Comb the records below for the string "with" and copy each line where it turns up.
=== Record extracts ===
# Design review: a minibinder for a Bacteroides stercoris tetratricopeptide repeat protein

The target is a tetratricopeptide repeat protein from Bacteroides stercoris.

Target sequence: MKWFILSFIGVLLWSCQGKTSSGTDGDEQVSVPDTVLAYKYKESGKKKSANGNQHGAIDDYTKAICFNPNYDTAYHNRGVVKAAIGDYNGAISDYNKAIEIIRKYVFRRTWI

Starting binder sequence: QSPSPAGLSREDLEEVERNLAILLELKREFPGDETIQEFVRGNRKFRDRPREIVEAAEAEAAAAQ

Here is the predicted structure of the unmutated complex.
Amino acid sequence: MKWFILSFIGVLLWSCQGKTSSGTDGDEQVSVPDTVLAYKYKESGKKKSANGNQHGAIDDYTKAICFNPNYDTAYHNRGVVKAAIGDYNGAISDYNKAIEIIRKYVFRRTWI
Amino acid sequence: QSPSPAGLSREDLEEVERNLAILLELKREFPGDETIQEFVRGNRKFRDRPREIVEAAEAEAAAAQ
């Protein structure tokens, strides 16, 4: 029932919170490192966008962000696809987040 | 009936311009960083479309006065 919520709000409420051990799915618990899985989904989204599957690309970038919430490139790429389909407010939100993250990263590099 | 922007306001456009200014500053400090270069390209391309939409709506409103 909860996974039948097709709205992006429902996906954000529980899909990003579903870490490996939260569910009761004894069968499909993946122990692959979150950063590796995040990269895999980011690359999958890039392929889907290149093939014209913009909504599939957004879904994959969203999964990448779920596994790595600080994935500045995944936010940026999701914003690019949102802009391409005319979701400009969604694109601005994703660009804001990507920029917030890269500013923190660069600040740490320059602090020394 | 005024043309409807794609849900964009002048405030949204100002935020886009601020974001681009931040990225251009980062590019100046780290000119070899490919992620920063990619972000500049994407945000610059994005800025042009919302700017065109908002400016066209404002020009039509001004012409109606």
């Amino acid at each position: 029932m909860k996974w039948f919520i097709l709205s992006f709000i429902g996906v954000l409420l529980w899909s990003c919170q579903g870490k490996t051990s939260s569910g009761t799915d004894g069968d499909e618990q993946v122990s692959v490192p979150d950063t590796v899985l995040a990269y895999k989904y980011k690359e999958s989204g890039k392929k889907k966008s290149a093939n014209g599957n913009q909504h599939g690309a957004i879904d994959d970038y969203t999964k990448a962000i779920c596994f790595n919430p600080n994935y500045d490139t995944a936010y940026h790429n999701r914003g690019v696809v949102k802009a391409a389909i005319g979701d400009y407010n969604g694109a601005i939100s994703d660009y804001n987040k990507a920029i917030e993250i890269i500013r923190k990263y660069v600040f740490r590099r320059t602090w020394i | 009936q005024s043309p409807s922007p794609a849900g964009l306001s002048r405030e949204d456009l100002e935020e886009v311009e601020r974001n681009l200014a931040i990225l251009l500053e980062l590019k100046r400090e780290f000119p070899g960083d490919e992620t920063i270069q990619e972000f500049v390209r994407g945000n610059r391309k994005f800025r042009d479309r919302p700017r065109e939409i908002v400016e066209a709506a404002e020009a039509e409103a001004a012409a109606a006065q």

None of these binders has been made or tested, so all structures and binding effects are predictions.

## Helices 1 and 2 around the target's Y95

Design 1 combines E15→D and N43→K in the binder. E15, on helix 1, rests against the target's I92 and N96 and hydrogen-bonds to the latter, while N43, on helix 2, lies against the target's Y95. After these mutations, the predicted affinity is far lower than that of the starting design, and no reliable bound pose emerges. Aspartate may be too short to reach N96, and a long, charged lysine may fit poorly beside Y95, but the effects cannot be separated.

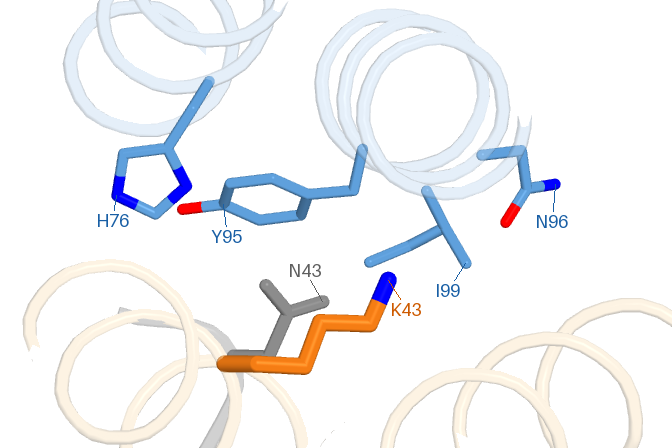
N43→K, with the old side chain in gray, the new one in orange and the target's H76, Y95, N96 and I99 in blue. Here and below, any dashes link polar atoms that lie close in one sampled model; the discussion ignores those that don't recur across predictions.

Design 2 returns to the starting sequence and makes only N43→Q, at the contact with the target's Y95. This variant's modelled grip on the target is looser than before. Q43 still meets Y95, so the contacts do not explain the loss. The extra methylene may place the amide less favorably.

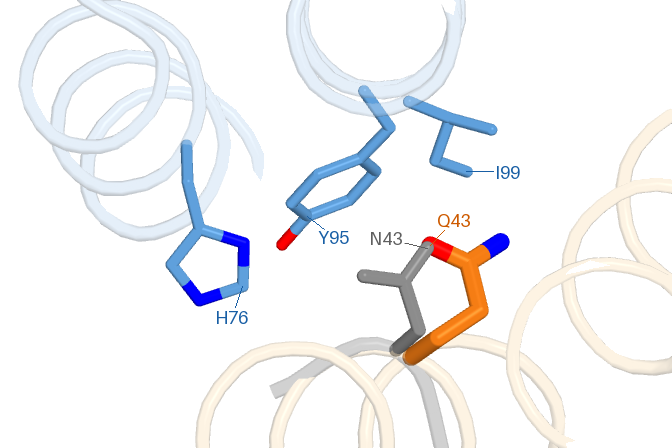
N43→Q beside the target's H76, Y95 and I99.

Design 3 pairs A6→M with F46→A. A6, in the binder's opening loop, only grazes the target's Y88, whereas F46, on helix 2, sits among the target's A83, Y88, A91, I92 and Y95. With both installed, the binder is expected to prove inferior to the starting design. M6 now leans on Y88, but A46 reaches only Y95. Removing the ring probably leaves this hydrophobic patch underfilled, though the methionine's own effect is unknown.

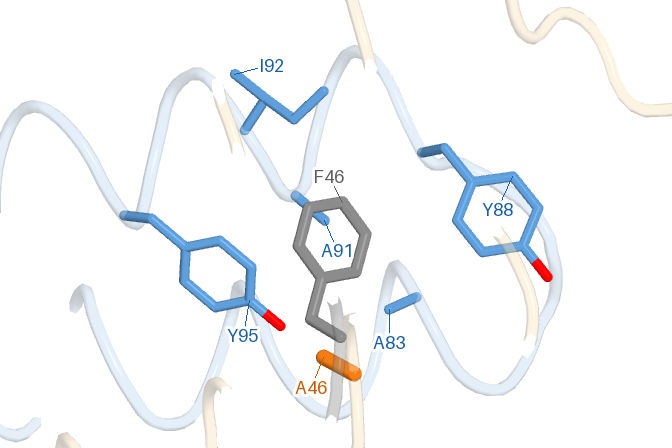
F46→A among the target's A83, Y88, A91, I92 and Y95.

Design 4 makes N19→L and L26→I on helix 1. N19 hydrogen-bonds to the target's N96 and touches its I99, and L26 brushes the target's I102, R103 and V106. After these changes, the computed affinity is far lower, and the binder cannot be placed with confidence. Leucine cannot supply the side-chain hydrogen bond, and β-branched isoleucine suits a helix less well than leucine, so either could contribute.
===
Solution
N43→K, with the old side chain in gray, the new one in orange and the target's H76, Y95, N96 and I99 in blue. Here and below, any dashes link polar atoms that lie close in one sampled model; the discussion ignores those that don't recur across predictions.
Design 2 returns to the starting sequence and makes only N43→Q, at the contact with the target's Y95. This variant's modelled grip on the target is looser than before. Q43 still meets Y95, so the contacts do not explain the loss. The extra methylene may place the amide less favorably.
Design 3 pairs A6→M with F46→A. A6, in the binder's opening loop, only grazes the target's Y88, whereas F46, on helix 2, sits among the target's A83, Y88, A91, I92 and Y95. With both installed, the binder is expected to prove inferior to the starting design. M6 now leans on Y88, but A46 reaches only Y95. Removing the ring probably leaves this hydrophobic patch underfilled, though the methionine's own effect is unknown.
Design 4 makes N19→L and L26→I on helix 1. N19 hydrogen-bonds to the target's N96 and touches its I99, and L26 brushes the target's I102, R103 and V106. After these changes, the computed affinity is far lower, and the binder cannot be placed with confidence. Leucine cannot supply the side-chain hydrogen bond, and β-branched isoleucine suits a helix less well than leucine, so either could contribute.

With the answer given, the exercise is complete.